Parallèlement, l’Observatoire de la transparence dans les politiques du médicament (OTMeds) réclame lui aussi une commission d’enquête, alors que les pénuries ont été multipliées par 30 en dix ans, selon le Sénat. Pour l’OTMeds, les parlementaires devront enquêter « sur la réalité de l'action gouvernementale menée depuis février 2020 en matière de production pharmaceutique locale » alors qu’Emmanuel Macron a promis de relocaliser des chaînes de production. L’Observatoire fustige « la réaction tardive et légère », « déconnectée de la réalité » de François Braun à l’égard des pénuries.

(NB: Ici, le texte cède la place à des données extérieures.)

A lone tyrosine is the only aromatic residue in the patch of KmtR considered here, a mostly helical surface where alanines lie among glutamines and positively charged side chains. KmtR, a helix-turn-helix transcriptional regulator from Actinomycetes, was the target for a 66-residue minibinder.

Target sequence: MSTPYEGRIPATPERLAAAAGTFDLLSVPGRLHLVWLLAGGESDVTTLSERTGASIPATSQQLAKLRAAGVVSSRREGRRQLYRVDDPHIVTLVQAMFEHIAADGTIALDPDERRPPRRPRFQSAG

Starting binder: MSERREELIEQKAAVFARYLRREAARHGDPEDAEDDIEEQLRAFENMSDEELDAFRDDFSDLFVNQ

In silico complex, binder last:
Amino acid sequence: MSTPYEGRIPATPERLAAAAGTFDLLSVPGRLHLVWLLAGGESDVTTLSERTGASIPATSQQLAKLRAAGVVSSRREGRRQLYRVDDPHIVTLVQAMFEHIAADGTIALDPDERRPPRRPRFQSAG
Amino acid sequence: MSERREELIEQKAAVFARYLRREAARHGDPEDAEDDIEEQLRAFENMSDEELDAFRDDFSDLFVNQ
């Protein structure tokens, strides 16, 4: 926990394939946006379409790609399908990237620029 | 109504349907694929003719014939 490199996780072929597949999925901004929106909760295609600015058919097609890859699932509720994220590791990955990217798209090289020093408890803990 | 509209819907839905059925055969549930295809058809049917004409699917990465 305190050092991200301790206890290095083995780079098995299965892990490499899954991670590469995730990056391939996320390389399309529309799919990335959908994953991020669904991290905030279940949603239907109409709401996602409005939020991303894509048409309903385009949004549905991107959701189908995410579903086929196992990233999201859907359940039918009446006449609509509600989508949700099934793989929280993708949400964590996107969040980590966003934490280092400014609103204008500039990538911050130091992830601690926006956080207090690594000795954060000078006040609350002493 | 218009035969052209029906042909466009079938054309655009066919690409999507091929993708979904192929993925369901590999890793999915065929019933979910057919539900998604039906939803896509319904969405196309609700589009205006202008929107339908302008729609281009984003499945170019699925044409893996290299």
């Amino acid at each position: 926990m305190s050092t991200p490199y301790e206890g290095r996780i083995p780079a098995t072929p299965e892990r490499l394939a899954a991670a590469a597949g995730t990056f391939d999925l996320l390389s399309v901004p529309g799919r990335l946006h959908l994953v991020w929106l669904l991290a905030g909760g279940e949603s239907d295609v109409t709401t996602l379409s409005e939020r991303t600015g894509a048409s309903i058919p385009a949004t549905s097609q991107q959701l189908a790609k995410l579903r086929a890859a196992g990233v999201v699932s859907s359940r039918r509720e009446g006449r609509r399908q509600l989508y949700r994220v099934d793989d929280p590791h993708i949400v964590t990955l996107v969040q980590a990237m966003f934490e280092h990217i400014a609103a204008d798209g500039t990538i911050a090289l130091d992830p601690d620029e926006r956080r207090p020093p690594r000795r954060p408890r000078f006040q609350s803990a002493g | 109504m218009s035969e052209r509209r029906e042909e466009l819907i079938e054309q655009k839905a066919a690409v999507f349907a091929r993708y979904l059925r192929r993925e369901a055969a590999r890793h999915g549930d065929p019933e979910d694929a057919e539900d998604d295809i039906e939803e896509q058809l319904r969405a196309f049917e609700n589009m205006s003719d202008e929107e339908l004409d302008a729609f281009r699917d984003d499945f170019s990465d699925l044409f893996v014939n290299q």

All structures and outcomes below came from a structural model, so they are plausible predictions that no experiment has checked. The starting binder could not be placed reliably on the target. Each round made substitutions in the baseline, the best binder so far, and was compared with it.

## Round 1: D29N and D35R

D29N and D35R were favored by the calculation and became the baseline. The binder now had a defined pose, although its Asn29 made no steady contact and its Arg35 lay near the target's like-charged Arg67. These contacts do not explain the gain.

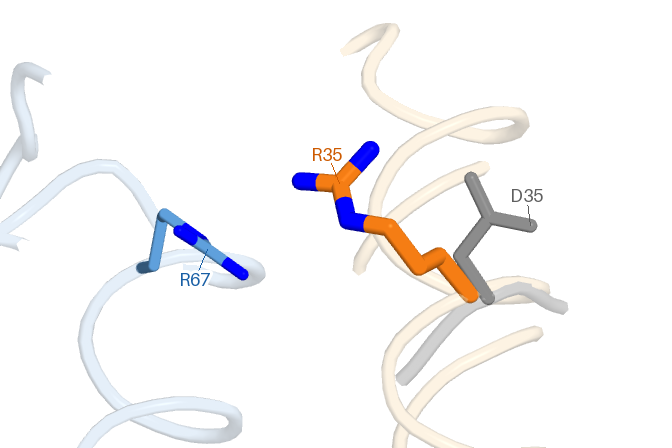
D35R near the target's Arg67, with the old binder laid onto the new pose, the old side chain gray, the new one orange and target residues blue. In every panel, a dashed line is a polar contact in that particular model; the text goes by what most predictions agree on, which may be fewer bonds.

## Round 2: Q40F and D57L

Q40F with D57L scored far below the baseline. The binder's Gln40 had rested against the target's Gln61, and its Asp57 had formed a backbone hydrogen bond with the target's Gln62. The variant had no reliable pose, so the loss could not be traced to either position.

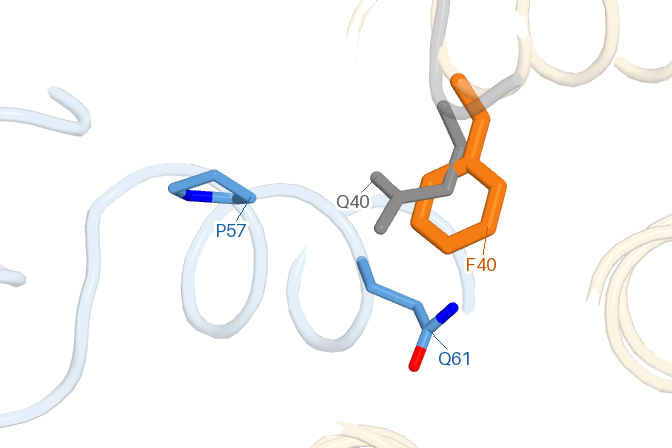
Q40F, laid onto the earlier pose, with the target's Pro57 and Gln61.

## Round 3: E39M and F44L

Depuis novembre en effet, l’Agence de sécurité du médicament alerte sur les tensions d’approvisionnement sur l'amoxicilline, le paracétamol et les formes pédiatriques de Doliprane.
La demande de paracétamol bondit
Épidémie de bronchiolite, de Covid et de grippe : la demande de paracétamol explose. De janvier à novembre, Sanofi a observé une augmentation de 47 % des requêtes de livraisons de Doliprane pédiatrique de la part des officines françaises. « Par ailleurs, nous avons constaté un besoin et une demande significativement plus élevée de Doliprane en 2022 – jusqu’à +40 % selon les formulations – par rapport aux années précédentes, même avant le Covid, et en particulier sur les derniers mois », confirme Sanofi au « Quotidien ».
Son concurrent Upsa – qui commercialise l’Efferalgan et le Dafalgan – précise lui aussi avoir doublé sa production de paracétamol pédiatrique depuis le début de l’année. Le laboratoire annonce « qu’au regard de l’importance et la soudaineté des ruptures actuelles » de Doliprane, il ne « pourra absorber l’ensemble des volumes actuellement en rupture ».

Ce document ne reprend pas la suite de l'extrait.